• **Task to carry out**
The word "chains" appears in some lines of the listing below; report how many such lines there are, and nothing else.

• **Provided entries**
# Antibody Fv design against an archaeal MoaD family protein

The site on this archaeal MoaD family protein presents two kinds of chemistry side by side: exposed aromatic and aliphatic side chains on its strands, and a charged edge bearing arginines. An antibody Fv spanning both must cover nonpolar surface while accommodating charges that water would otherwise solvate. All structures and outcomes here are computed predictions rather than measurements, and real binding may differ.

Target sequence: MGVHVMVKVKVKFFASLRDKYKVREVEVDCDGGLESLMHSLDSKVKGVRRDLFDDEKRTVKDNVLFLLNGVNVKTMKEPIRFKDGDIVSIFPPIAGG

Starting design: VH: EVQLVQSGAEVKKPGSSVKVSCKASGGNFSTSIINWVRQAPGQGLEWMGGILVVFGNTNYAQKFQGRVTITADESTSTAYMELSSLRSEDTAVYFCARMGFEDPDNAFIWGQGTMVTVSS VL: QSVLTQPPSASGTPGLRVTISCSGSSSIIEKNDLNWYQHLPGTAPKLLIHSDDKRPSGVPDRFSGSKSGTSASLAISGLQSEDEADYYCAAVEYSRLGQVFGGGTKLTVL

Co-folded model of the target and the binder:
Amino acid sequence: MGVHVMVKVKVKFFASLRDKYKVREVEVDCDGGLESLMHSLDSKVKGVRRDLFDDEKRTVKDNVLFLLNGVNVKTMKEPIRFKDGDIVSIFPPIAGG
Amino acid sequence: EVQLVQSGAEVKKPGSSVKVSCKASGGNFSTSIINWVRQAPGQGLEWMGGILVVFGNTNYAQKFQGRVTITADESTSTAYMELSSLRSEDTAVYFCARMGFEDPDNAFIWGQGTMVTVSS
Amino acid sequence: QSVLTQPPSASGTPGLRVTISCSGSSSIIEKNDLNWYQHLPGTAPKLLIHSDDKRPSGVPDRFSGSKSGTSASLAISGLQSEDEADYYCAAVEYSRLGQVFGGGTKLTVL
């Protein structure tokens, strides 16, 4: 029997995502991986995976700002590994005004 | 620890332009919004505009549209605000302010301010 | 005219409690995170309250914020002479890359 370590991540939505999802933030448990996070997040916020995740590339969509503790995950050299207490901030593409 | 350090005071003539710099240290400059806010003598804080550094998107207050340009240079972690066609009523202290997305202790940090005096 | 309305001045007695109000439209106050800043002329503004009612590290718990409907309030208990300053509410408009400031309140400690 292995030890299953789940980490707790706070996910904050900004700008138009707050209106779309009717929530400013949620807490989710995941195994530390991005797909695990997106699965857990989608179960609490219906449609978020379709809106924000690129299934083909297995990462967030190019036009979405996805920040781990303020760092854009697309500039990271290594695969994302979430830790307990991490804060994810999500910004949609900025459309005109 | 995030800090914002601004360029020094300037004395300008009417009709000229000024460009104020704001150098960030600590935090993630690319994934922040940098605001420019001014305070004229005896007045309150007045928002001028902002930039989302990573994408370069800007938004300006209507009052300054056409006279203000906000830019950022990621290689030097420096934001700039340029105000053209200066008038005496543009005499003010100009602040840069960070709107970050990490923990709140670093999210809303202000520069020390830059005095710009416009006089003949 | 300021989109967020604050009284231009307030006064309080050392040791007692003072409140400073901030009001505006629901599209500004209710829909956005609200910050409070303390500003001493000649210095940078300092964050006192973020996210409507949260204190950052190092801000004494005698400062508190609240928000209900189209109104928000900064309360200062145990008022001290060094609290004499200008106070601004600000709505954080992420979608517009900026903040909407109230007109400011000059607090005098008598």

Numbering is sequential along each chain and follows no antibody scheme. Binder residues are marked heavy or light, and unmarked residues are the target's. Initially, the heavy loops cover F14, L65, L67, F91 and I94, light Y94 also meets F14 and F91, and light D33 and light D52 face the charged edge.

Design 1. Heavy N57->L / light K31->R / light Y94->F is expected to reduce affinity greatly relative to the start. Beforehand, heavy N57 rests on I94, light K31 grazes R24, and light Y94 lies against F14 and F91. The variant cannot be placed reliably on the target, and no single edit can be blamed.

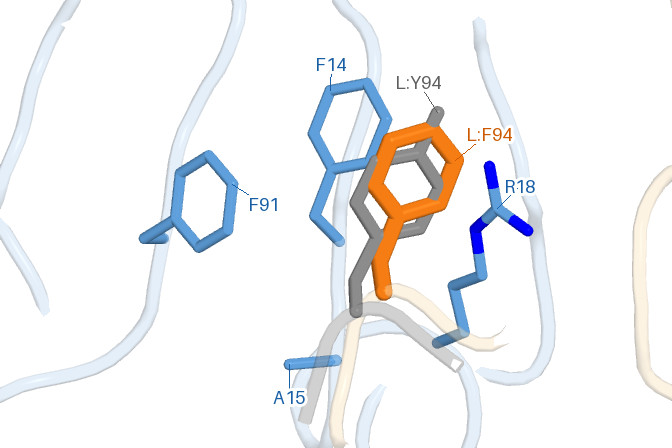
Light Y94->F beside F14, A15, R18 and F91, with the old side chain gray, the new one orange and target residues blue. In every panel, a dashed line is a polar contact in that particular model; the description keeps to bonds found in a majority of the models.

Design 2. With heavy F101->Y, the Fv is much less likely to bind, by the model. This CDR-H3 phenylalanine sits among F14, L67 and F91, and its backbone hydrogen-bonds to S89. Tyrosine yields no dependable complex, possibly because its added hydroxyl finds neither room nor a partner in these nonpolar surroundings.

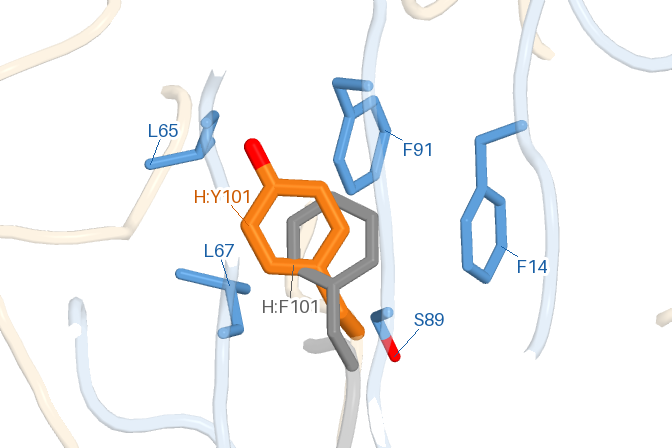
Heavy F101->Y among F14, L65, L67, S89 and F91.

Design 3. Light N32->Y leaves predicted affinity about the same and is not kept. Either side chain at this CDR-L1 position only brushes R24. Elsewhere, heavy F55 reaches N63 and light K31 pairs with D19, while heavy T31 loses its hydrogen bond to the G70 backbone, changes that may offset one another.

* * *

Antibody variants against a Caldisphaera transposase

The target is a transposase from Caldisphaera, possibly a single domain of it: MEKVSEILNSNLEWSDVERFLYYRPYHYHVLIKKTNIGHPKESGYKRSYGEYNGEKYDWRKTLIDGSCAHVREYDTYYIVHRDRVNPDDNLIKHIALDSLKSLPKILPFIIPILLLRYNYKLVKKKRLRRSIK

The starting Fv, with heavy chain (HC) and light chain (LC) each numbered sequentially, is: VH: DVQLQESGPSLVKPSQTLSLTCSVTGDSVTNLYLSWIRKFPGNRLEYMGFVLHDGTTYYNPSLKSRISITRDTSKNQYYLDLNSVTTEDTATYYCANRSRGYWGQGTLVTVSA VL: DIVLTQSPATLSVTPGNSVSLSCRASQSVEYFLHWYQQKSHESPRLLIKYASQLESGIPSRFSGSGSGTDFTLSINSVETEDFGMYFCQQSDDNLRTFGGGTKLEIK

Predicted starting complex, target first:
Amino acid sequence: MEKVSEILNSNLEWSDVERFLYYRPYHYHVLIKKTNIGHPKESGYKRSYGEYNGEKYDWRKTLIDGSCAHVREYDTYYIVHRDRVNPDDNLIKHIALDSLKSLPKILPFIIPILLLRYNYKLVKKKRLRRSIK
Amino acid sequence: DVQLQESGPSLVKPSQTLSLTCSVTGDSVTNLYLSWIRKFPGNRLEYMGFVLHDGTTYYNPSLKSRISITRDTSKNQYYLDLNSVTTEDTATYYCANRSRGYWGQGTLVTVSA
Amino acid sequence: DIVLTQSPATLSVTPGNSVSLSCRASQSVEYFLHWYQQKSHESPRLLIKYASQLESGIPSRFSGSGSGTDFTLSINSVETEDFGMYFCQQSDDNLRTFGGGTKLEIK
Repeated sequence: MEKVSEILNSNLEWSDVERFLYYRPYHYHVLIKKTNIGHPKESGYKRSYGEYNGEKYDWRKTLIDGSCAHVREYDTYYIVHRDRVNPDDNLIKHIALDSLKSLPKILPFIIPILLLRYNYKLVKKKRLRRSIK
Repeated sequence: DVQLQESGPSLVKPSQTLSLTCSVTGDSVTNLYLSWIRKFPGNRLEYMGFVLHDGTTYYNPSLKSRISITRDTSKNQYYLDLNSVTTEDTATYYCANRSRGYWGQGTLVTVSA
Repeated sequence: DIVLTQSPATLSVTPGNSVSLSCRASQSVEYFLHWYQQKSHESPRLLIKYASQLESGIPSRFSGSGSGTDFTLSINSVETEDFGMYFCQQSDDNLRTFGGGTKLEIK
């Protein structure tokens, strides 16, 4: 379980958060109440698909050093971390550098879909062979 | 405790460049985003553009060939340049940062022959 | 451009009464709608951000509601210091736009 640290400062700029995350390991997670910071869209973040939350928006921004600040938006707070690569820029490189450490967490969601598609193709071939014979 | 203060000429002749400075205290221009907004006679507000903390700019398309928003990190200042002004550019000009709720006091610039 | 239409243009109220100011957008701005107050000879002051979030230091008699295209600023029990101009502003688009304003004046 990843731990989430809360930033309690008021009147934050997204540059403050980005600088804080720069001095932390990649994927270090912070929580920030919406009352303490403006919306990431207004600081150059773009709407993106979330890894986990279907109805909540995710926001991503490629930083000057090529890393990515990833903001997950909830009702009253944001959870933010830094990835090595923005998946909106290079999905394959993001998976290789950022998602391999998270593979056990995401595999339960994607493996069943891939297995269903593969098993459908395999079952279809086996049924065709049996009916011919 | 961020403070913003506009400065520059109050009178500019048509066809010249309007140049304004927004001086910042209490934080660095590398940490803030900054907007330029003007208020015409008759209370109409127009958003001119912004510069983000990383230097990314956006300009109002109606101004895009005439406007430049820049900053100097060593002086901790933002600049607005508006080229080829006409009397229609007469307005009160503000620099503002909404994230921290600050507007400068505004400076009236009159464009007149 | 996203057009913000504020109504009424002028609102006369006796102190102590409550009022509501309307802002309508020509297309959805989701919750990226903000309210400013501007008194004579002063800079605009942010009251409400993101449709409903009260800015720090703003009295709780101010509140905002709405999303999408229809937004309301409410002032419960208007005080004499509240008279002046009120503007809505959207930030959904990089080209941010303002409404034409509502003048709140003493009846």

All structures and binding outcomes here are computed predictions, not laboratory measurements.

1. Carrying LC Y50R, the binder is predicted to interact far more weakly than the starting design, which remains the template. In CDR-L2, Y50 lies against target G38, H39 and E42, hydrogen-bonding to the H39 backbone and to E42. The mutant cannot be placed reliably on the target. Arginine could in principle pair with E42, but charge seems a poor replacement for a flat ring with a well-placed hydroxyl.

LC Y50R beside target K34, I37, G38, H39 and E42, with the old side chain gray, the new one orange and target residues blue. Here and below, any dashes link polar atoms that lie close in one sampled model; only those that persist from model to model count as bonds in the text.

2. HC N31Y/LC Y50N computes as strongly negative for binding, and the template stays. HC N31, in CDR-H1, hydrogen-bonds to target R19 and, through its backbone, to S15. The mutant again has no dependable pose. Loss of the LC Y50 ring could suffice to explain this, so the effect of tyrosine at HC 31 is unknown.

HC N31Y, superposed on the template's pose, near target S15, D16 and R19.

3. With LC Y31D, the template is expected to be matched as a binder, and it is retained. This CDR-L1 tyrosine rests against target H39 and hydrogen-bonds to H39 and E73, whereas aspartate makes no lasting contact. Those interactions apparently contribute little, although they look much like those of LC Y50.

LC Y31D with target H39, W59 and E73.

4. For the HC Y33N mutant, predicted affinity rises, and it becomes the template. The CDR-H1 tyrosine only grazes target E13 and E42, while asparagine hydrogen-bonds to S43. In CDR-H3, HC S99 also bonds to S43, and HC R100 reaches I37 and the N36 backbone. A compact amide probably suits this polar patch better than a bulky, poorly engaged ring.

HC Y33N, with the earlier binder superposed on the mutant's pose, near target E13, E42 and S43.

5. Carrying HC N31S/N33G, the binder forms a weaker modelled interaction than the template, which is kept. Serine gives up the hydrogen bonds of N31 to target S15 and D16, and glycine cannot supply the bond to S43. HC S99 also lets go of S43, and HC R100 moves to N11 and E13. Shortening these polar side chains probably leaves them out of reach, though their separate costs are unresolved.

• **Response for this exercise**
2